2. Use of approved methods of payment

Much like your booking tool, it’s important to get a handle on how well your employees are compliant with the forms of payment they’re using. 

For example, organizations that provide their employees with a company credit card to cover business travel expenses need to know the levels of non-compliance with their payment policy. A travel and expense policy is meant to help organizations keep occupational fraud at bay, streamline the reimbursement process, and comply with IRS regulations. Plus, having approved payment methods makes it easier to monitor travel spend and identify areas for optimization. 

You can measure how well your employees are adhering to your payment policy by dividing your travel-related spend on a company credit card by your total travel spend.

3. Negotiated savings 

Securing corporate travel discounts is a great way for organizations to keep costs low. If you have already negotiated discounts or set rates with travel vendors (airline ticket prices, hotel rooms, car rentals) it’s a good idea for you to calculate how much you have saved by securing these partnerships. 

This will help you identify which partnerships are worth continuing with and which rates could stand to be negotiated further. To measure how much you have saved by securing corporate rates and discounts, take the average market rate and subtract your negotiated rate, then multiply by the total spend at the negotiated rate.

4. Traveler satisfaction

Knowing how happy your traveling employees are is key to business success. If they aren’t happy with their travel experiences, their unhappiness is likely associated with your corporate travel program and policy.
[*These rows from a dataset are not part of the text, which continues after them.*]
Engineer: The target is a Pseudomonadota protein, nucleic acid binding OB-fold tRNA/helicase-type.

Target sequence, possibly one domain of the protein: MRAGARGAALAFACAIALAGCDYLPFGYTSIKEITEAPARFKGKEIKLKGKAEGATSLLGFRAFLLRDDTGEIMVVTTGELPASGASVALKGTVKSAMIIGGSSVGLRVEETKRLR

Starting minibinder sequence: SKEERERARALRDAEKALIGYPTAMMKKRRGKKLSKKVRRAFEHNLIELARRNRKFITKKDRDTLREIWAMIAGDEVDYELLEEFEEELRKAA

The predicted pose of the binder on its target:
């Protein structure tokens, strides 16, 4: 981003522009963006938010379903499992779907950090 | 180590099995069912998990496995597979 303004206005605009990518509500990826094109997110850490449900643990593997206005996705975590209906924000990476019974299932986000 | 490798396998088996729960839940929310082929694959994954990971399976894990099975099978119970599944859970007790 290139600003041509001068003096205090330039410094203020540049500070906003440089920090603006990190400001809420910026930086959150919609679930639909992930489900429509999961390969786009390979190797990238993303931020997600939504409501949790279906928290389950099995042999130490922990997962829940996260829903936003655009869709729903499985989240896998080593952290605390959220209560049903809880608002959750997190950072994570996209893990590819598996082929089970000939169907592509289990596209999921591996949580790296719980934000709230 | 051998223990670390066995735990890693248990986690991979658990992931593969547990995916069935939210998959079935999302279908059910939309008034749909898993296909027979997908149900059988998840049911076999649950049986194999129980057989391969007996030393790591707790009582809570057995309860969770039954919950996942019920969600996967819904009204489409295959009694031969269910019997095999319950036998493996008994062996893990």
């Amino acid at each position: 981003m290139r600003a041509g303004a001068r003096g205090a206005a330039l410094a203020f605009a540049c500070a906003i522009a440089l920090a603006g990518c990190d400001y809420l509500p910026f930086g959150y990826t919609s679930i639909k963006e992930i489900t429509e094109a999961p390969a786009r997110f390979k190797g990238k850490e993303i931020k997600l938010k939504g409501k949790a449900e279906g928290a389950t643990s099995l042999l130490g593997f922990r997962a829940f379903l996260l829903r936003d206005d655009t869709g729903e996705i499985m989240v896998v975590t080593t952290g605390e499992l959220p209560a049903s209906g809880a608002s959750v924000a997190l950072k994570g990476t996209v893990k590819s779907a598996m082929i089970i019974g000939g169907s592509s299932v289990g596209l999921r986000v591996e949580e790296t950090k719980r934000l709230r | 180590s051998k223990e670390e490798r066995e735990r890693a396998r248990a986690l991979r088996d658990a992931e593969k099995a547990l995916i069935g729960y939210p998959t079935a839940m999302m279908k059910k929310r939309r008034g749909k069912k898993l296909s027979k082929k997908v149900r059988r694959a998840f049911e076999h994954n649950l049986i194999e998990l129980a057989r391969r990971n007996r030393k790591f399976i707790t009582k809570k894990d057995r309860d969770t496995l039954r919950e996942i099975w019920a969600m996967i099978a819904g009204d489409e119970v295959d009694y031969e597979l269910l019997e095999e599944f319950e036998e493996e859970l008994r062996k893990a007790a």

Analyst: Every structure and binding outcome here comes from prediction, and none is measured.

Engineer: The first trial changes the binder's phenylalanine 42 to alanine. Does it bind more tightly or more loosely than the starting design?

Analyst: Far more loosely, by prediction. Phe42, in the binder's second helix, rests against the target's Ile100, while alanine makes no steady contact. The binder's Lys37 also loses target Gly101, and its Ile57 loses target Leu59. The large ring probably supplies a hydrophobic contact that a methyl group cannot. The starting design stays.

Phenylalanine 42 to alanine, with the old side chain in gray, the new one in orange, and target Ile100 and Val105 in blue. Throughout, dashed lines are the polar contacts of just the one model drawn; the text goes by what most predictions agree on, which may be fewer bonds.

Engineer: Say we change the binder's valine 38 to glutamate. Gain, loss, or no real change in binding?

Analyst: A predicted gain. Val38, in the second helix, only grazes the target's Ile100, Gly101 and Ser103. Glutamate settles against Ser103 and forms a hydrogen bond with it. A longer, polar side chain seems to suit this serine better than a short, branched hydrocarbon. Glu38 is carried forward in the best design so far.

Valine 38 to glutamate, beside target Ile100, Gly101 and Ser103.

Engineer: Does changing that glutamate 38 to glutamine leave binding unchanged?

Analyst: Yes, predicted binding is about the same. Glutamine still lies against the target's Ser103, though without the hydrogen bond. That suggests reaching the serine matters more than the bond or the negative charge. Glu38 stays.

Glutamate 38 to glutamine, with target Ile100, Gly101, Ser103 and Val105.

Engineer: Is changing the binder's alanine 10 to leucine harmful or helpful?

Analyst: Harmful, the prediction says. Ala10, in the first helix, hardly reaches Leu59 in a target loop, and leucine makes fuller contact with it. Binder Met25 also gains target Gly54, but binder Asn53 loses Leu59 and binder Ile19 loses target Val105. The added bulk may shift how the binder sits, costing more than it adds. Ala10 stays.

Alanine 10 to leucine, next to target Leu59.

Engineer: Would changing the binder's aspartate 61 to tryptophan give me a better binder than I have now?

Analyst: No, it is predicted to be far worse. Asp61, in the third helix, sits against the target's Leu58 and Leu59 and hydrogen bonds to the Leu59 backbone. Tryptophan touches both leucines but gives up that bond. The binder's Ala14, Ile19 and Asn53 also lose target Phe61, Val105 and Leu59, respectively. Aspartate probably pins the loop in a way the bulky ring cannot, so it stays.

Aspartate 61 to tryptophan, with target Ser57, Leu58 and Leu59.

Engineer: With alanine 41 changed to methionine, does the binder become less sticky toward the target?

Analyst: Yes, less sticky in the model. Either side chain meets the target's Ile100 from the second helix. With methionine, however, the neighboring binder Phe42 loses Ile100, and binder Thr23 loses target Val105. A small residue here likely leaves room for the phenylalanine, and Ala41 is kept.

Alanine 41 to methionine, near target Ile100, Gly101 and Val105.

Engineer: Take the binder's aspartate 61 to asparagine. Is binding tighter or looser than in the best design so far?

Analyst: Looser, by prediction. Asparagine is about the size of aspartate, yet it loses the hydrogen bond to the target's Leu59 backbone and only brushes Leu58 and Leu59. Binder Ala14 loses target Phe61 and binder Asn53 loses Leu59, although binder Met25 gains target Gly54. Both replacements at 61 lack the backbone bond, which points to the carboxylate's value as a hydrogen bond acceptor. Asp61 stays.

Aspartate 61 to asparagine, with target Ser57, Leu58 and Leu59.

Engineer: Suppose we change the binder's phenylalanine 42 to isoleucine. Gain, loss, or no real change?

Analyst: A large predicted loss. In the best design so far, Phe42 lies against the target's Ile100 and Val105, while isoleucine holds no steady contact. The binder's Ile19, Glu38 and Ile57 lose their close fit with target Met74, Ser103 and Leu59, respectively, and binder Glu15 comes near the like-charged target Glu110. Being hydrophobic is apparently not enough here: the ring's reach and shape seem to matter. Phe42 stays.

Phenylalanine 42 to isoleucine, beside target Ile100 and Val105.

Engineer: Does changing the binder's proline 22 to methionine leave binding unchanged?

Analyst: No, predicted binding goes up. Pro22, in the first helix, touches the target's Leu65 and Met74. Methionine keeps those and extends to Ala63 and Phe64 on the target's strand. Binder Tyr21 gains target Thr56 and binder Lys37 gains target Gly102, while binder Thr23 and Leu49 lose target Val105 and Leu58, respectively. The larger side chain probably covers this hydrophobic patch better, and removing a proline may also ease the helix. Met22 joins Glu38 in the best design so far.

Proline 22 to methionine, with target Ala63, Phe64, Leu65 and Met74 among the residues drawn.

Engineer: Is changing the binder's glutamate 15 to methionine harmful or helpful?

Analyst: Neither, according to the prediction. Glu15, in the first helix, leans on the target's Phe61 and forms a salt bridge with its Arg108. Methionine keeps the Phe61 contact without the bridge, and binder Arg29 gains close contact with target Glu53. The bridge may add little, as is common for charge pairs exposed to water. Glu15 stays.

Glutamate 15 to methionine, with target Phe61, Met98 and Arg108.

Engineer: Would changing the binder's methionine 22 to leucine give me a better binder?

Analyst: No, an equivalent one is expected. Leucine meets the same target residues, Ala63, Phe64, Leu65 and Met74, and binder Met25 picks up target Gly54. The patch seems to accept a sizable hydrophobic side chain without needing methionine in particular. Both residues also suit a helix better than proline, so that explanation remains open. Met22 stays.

As with other areas of business, when employees are unhappy, retention rates are prone to plummet. 

By requiring travelers to take regular satisfaction surveys about their travel experiences will give you insight into how well your travel policies are working. Ask them about their transportation, lodging, expense, and booking experiences to identify areas for improvement. 

5. Average trip spend by project or team

Analyzing how concentrated your organization’s travel spend is will help you identify whether specific projects or teams are spending more than other departments. This will then help you analyze the return on investment (ROI) on these trips -- maybe one department is spending more than others because they’ve just secured a huge contract. 

However, you may also find that regular travel to one destination isn’t providing much business value, and travel budgets may need to be adjusted. 

6. Percentage of changes, rebookings, and cancelations

Where possible, you want to avoid making any changes to bookings since they usually incur steep charges and additional spend. 

Take a look at the percentage of rebookings, changes, and cancelations during a specific period. This will give you an idea of whether there are certain times of the month or year where changes to bookings occur, whether they can be attributed to specific departments, and what reasons were given for the changes. Form there, you can consider how best to reduce the total amount of changes made to original bookings. 

7. Percentage of advance bookings 

Booking ahead saves organizations money and generally gives them more flexibility and choice with their travel arrangements. As much as possible, your employees should be booking travel as far in advance as is possible. 

Of course, last-minute bookings can always arise. But, if you take a look at how many days in advance travel arrangements are made on average, you’ll get a picture of whether you need to adjust your travel processes and/or policies.

8. Number of travel incident reports 

You have a legal obligation, known as duty of care, to keep your employees safe when they travel. This includes having travel risk management policies in place that address risks like political unrest, illness (including the COVID-19 pandemic), regional security concerns, and entry requirements. 

Take a good look at the total number of incident reports over a specific timeframe to gauge just how safe your employees are when they travel. Plus, be proactive about any extra measures you can put in place to ensure their safety during any future business trip.